I’ve seen cases where normalization purists have imposed a database design on users that had a substantially negative impact on business operations because performance went in the tank compared to previous systems. (And yes, they were specific cases, and the problem was resolved by denormalizing a small piece of data.)

My general rule is to design normalized. Then, when a need comes up to stray from normalization, justify each need (with data and business requirements).

The database design presented in this article is fairly simple. I’ve only run into problems with normalization when the design is more complex, and the volume of data is large.

err, anonymous-

That is kind of what makes Jeff and Dare’s fictitious example pretty strange. It’s a simple database schema for a generic social networking site, yet it doesn’t include any timestamps. Social networks tend to be designed around streams of inforamtion, not sets of user data. Isn’t that what the folks at Twitter took forever to learn, especially when they said Rails doesn’t scale when primarily it was their system eventing model that blew?

An entire post dedicated to an issue that is (within the circles of anyone with a clue) ientirely/i without contention?

Way to pander to a clueless cloud for blog ‘ratings’…

Long-time fan of both yourself and Joel for flipping through on a (very) brief skim-the-post basis, but now that I’m actually putting in time to read the podcast, etc…

You really need to learn how to recognize WHEN you need to STFU and let Joel speak. OH so often he’s giving perfectly good advice based on experience and nobody can hear because you’re busy desperately scrambling to restate everything you’ve said to fit his opinion… =(

@Michael T
In the Mainframe DB2 world (as quite distinct from Linux/windoze), most use of the database is retro-fit over (under?) 1970’s era COBOL programs which are written to VSAM semantics/structure. I live in that world for the moment. Nothing is normalized.

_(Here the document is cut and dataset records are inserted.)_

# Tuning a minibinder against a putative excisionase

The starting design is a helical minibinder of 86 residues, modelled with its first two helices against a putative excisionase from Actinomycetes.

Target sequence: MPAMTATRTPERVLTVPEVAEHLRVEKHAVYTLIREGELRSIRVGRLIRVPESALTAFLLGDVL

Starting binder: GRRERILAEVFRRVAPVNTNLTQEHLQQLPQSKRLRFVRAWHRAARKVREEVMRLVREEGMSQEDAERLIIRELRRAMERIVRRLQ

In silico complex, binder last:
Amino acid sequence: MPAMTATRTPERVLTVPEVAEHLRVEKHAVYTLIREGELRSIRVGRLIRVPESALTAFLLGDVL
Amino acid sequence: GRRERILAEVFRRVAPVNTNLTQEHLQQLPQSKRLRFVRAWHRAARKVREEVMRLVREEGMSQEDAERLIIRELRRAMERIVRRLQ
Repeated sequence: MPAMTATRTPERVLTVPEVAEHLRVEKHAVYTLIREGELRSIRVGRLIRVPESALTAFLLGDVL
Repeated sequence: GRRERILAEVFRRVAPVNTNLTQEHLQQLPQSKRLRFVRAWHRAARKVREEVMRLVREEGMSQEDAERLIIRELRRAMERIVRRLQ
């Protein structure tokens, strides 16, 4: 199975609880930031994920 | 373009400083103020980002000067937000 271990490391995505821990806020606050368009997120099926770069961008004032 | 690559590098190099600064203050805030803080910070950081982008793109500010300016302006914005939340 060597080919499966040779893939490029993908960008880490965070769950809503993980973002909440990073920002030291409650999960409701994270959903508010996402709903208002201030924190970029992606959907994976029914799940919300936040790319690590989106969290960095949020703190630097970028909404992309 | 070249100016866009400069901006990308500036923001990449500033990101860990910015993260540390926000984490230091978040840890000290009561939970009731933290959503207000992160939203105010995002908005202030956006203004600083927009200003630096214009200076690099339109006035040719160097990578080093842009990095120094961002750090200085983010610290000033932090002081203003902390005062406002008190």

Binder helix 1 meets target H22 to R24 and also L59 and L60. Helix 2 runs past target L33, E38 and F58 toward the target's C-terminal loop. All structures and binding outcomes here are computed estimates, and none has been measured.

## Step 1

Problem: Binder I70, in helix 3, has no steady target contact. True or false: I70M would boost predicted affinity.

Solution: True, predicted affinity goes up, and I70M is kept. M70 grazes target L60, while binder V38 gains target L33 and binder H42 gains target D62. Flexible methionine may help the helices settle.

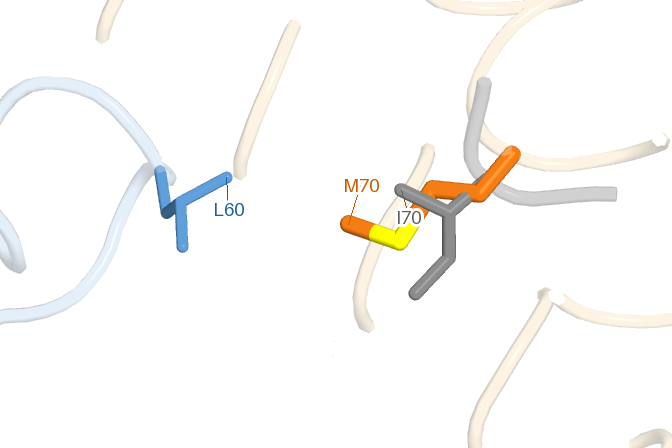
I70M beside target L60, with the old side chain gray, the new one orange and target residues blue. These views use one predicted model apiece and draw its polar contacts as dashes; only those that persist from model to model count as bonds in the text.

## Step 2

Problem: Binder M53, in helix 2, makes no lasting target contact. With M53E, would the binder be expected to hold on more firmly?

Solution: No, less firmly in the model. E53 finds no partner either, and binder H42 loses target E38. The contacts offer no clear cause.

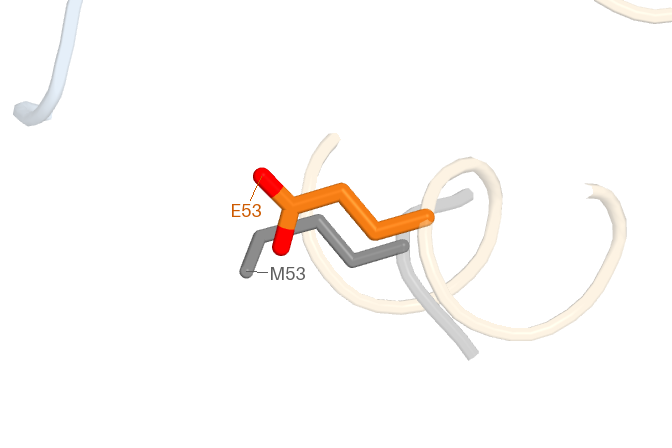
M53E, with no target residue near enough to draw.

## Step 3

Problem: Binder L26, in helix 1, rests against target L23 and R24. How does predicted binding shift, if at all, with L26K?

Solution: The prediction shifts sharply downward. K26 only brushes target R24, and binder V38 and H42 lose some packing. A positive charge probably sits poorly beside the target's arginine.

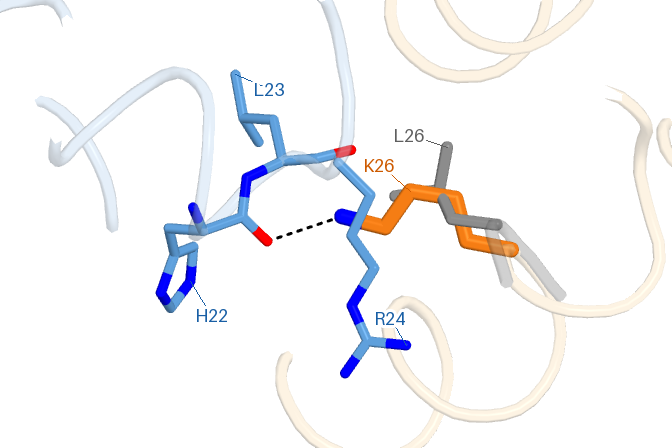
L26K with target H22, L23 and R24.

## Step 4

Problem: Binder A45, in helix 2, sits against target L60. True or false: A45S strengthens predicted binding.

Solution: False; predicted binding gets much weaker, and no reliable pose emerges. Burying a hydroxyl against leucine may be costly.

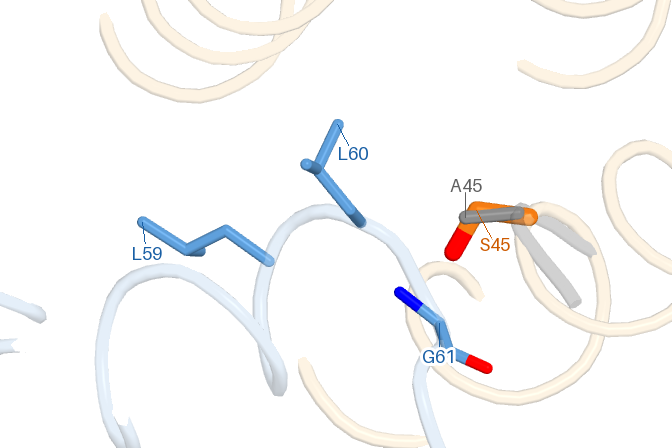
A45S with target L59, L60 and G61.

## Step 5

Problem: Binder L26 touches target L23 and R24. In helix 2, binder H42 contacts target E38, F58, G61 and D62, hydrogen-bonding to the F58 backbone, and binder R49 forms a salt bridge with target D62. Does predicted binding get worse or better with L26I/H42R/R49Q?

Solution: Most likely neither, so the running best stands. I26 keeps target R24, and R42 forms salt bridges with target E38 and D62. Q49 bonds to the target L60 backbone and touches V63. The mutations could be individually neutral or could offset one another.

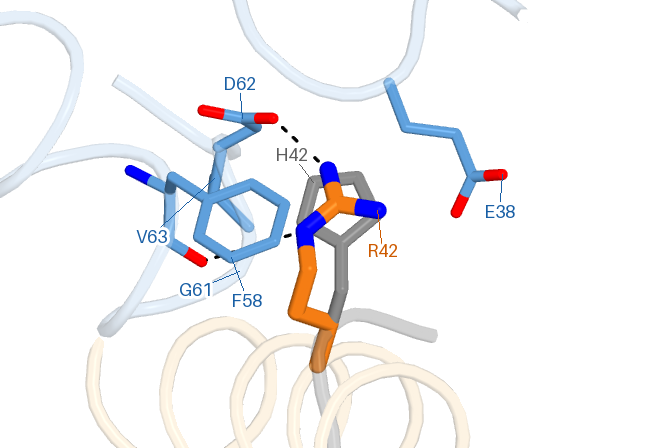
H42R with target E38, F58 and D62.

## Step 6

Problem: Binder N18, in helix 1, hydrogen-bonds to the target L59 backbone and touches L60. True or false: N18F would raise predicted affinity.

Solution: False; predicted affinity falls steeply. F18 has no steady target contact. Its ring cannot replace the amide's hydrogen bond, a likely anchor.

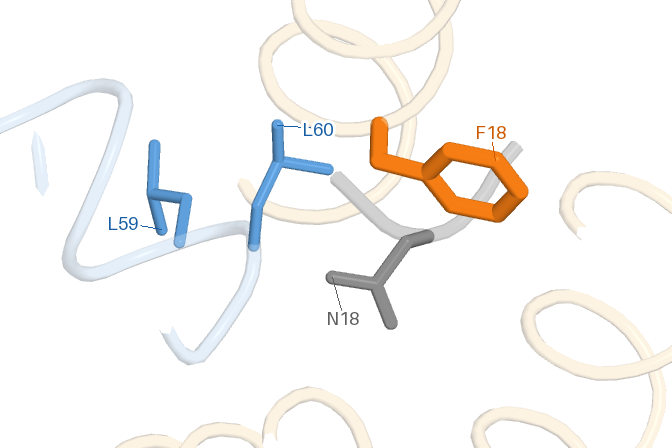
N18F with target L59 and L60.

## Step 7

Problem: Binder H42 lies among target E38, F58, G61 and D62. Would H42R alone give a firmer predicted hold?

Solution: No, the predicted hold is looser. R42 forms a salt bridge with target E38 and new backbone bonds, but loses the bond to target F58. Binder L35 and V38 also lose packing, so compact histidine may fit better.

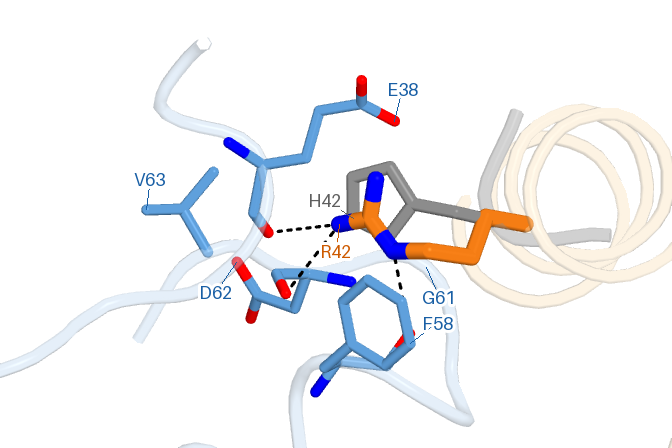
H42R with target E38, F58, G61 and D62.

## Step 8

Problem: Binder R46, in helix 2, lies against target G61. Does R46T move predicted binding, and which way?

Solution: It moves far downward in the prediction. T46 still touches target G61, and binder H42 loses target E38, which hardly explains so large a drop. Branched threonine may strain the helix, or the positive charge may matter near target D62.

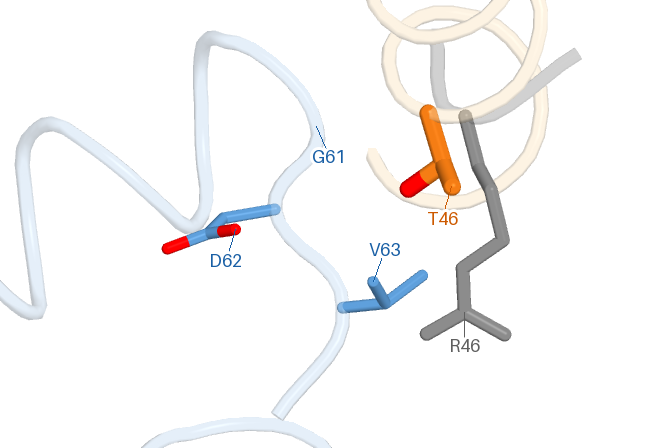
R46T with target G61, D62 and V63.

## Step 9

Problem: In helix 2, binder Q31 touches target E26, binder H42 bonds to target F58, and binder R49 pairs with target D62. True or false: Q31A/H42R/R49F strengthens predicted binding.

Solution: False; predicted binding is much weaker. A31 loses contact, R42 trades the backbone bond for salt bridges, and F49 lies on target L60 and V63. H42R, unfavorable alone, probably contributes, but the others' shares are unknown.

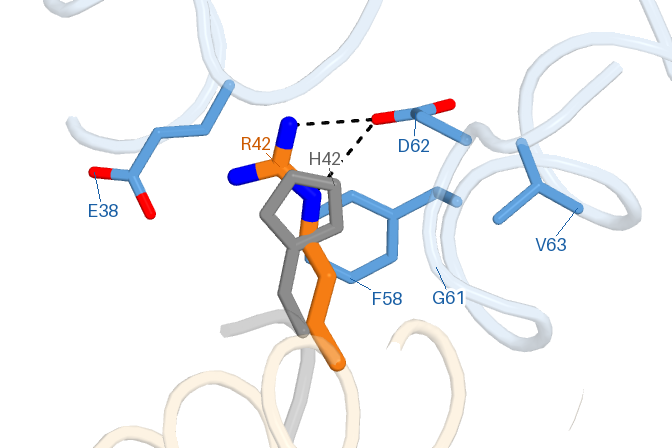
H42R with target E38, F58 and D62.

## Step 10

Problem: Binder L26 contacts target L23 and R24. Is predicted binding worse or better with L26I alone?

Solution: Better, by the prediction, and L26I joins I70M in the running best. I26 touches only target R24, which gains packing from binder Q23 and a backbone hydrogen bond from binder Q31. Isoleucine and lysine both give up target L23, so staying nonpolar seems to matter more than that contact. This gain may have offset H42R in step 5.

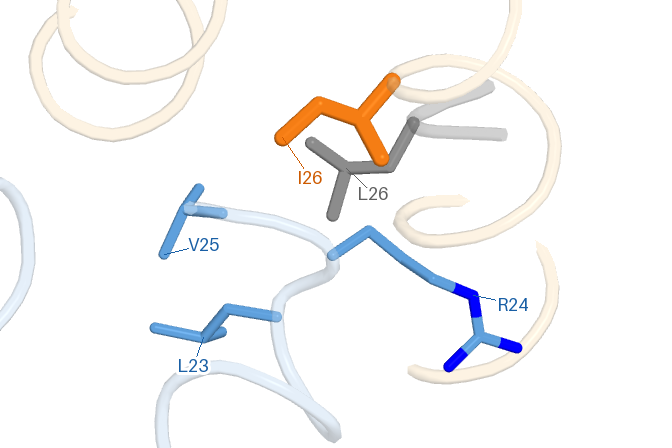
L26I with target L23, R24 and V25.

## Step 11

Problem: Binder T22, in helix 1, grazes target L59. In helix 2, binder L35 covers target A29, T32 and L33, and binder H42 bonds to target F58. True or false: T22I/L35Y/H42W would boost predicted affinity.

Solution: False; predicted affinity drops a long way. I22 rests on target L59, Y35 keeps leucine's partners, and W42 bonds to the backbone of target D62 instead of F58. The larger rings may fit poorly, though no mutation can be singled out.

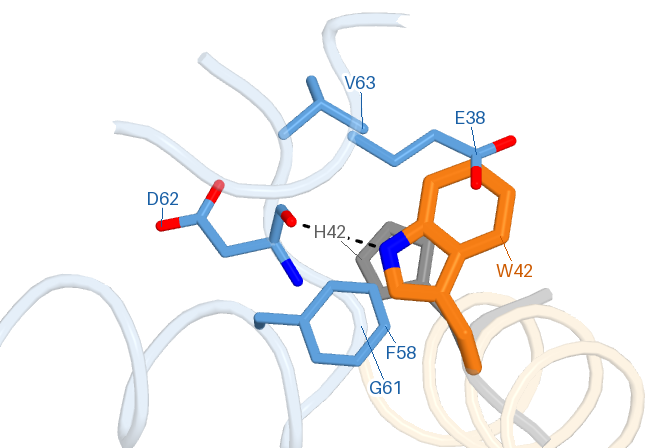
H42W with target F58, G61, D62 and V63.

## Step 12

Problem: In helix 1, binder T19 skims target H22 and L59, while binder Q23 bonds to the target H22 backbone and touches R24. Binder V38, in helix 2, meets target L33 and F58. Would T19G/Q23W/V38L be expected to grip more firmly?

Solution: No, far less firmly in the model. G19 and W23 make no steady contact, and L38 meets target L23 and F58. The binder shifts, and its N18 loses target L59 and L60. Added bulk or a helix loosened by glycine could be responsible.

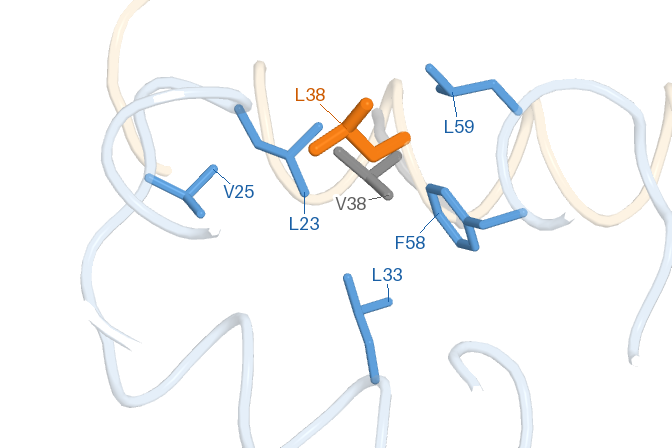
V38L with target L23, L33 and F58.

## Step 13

At a lower level, DB2 on the Mainframe is a layer over VSAM, even today. The zealots will say that the DB2 VSAM files aren’t supposed to be visible to casual VSAM calls. Nevertheless, the semantics of storage is VSAM.

This may have been mentioned already as I’m late in reading this article and there are a tone of comments but I’m a bit suprised that more developers haven’t worked on some Business Intelligence and Data Warehouse solutions. A schema set up for reporting and analytics is highly denormalized in terms of performance because you typically end up working with large amounts of business data. Reading Kimball and knowing how to model dimensionally should be part of the developer’s tool set.

http://en.wikipedia.org/wiki/Dimensional_modeling

@Jeff

Unless you are doing a lot more reading then writing

Aren’t most – perhaps in fact all – websites in this class of application? Millions of reads, handful of writes.

you should denormalize as much as it makes sense to do so for read-heavy loads. Most web applications are of this type and do not even require a regular database necessarily

My point exactly!

But you don’t need to denormalize to solve the problem. Caching is (usually) the answer. There are cases where you may want to denormalize, but there are a number of options before you get to that.